TASK REQUIREMENTS |
Keep the wording of the records intact as you retype them, and omit every image.
(INFORMATION PROVIDED)
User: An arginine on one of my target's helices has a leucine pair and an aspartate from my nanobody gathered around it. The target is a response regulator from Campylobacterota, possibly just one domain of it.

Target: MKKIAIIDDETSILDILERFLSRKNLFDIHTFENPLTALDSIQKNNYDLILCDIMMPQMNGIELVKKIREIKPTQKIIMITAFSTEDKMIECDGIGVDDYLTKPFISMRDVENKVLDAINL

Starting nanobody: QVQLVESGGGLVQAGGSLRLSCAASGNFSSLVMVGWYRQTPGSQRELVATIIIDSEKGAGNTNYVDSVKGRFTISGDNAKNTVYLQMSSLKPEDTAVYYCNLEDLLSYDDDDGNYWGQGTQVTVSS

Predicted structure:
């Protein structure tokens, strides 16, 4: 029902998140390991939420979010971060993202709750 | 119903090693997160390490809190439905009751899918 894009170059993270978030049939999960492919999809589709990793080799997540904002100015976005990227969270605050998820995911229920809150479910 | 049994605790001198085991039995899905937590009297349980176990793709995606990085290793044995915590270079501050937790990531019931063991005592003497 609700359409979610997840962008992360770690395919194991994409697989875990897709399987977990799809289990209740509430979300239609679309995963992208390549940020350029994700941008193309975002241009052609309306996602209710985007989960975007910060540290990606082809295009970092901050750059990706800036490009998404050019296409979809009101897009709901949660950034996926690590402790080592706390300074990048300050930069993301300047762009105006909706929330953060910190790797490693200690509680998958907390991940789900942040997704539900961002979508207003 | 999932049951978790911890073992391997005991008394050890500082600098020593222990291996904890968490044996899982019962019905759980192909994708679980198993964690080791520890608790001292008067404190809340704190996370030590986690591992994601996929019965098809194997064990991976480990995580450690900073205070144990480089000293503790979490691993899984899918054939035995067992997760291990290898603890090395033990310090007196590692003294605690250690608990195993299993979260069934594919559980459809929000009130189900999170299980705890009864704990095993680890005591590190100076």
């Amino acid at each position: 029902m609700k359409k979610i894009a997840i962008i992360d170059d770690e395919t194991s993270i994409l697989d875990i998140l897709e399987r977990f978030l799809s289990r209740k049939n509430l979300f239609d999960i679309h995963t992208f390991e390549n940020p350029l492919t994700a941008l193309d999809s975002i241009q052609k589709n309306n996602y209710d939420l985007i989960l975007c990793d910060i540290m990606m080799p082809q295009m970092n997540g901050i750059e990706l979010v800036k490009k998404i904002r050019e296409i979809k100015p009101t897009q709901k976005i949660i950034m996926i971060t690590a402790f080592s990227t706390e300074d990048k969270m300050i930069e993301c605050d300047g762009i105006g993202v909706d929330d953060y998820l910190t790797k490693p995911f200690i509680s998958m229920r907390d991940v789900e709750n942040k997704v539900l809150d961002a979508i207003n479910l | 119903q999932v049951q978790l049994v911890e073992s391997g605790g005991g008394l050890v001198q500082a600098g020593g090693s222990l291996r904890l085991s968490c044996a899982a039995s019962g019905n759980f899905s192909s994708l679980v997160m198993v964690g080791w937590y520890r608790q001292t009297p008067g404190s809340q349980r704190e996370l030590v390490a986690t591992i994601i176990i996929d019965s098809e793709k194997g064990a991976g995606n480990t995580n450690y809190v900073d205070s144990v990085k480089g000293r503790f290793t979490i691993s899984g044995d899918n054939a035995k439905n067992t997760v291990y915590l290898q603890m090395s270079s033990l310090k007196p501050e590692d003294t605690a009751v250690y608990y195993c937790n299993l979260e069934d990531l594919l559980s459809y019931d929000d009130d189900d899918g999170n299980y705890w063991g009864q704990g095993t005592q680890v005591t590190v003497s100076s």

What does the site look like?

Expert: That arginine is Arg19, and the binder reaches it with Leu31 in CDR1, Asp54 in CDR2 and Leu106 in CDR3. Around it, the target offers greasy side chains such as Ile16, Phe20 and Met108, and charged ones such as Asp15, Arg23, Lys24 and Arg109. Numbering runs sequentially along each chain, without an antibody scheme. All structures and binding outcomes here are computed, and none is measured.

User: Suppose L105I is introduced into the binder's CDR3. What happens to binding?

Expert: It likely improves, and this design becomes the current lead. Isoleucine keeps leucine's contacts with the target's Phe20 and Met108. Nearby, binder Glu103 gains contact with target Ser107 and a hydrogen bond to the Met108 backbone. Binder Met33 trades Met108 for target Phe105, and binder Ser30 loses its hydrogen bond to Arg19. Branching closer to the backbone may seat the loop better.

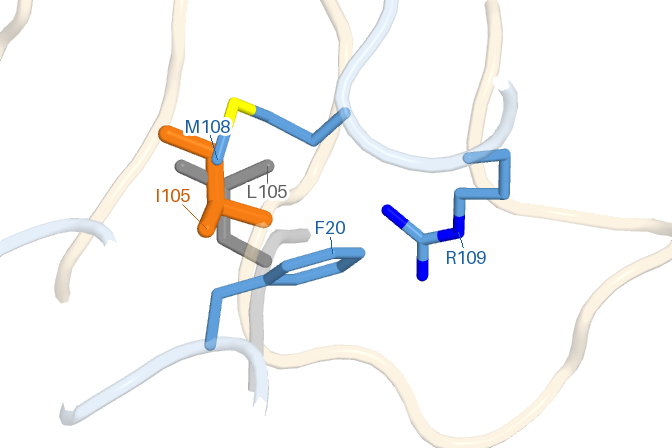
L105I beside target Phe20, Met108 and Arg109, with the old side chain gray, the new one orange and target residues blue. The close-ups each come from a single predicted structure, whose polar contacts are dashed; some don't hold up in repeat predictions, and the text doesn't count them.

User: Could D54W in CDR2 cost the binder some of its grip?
(End INFORMATION PROVIDED)
RESULT OF THE EXERCISE |
User: An arginine on one of my target's helices has a leucine pair and an aspartate from my nanobody gathered around it. The target is a response regulator from Campylobacterota, possibly just one domain of it.

Target: MKKIAIIDDETSILDILERFLSRKNLFDIHTFENPLTALDSIQKNNYDLILCDIMMPQMNGIELVKKIREIKPTQKIIMITAFSTEDKMIECDGIGVDDYLTKPFISMRDVENKVLDAINL

Starting nanobody: QVQLVESGGGLVQAGGSLRLSCAASGNFSSLVMVGWYRQTPGSQRELVATIIIDSEKGAGNTNYVDSVKGRFTISGDNAKNTVYLQMSSLKPEDTAVYYCNLEDLLSYDDDDGNYWGQGTQVTVSS

Predicted structure:
């Protein structure tokens, strides 16, 4: 029902998140390991939420979010971060993202709750 | 119903090693997160390490809190439905009751899918 894009170059993270978030049939999960492919999809589709990793080799997540904002100015976005990227969270605050998820995911229920809150479910 | 049994605790001198085991039995899905937590009297349980176990793709995606990085290793044995915590270079501050937790990531019931063991005592003497 609700359409979610997840962008992360770690395919194991994409697989875990897709399987977990799809289990209740509430979300239609679309995963992208390549940020350029994700941008193309975002241009052609309306996602209710985007989960975007910060540290990606082809295009970092901050750059990706800036490009998404050019296409979809009101897009709901949660950034996926690590402790080592706390300074990048300050930069993301300047762009105006909706929330953060910190790797490693200690509680998958907390991940789900942040997704539900961002979508207003 | 999932049951978790911890073992391997005991008394050890500082600098020593222990291996904890968490044996899982019962019905759980192909994708679980198993964690080791520890608790001292008067404190809340704190996370030590986690591992994601996929019965098809194997064990991976480990995580450690900073205070144990480089000293503790979490691993899984899918054939035995067992997760291990290898603890090395033990310090007196590692003294605690250690608990195993299993979260069934594919559980459809929000009130189900999170299980705890009864704990095993680890005591590190100076």
């Amino acid at each position: 029902m609700k359409k979610i894009a997840i962008i992360d170059d770690e395919t194991s993270i994409l697989d875990i998140l897709e399987r977990f978030l799809s289990r209740k049939n509430l979300f239609d999960i679309h995963t992208f390991e390549n940020p350029l492919t994700a941008l193309d999809s975002i241009q052609k589709n309306n996602y209710d939420l985007i989960l975007c990793d910060i540290m990606m080799p082809q295009m970092n997540g901050i750059e990706l979010v800036k490009k998404i904002r050019e296409i979809k100015p009101t897009q709901k976005i949660i950034m996926i971060t690590a402790f080592s990227t706390e300074d990048k969270m300050i930069e993301c605050d300047g762009i105006g993202v909706d929330d953060y998820l910190t790797k490693p995911f200690i509680s998958m229920r907390d991940v789900e709750n942040k997704v539900l809150d961002a979508i207003n479910l | 119903q999932v049951q978790l049994v911890e073992s391997g605790g005991g008394l050890v001198q500082a600098g020593g090693s222990l291996r904890l085991s968490c044996a899982a039995s019962g019905n759980f899905s192909s994708l679980v997160m198993v964690g080791w937590y520890r608790q001292t009297p008067g404190s809340q349980r704190e996370l030590v390490a986690t591992i994601i176990i996929d019965s098809e793709k194997g064990a991976g995606n480990t995580n450690y809190v900073d205070s144990v990085k480089g000293r503790f290793t979490i691993s899984g044995d899918n054939a035995k439905n067992t997760v291990y915590l290898q603890m090395s270079s033990l310090k007196p501050e590692d003294t605690a009751v250690y608990y195993c937790n299993l979260e069934d990531l594919l559980s459809y019931d929000d009130d189900d899918g999170n299980y705890w063991g009864q704990g095993t005592q680890v005591t590190v003497s100076s």

What does the site look like?

Expert: That arginine is Arg19, and the binder reaches it with Leu31 in CDR1, Asp54 in CDR2 and Leu106 in CDR3. Around it, the target offers greasy side chains such as Ile16, Phe20 and Met108, and charged ones such as Asp15, Arg23, Lys24 and Arg109. Numbering runs sequentially along each chain, without an antibody scheme. All structures and binding outcomes here are computed, and none is measured.

User: Suppose L105I is introduced into the binder's CDR3. What happens to binding?

Expert: It likely improves, and this design becomes the current lead. Isoleucine keeps leucine's contacts with the target's Phe20 and Met108. Nearby, binder Glu103 gains contact with target Ser107 and a hydrogen bond to the Met108 backbone. Binder Met33 trades Met108 for target Phe105, and binder Ser30 loses its hydrogen bond to Arg19. Branching closer to the backbone may seat the loop better.

L105I beside target Phe20, Met108 and Arg109, with the old side chain gray, the new one orange and target residues blue. The close-ups each come from a single predicted structure, whose polar contacts are dashed; some don't hold up in repeat predictions, and the text doesn't count them.

User: Could D54W in CDR2 cost the binder some of its grip?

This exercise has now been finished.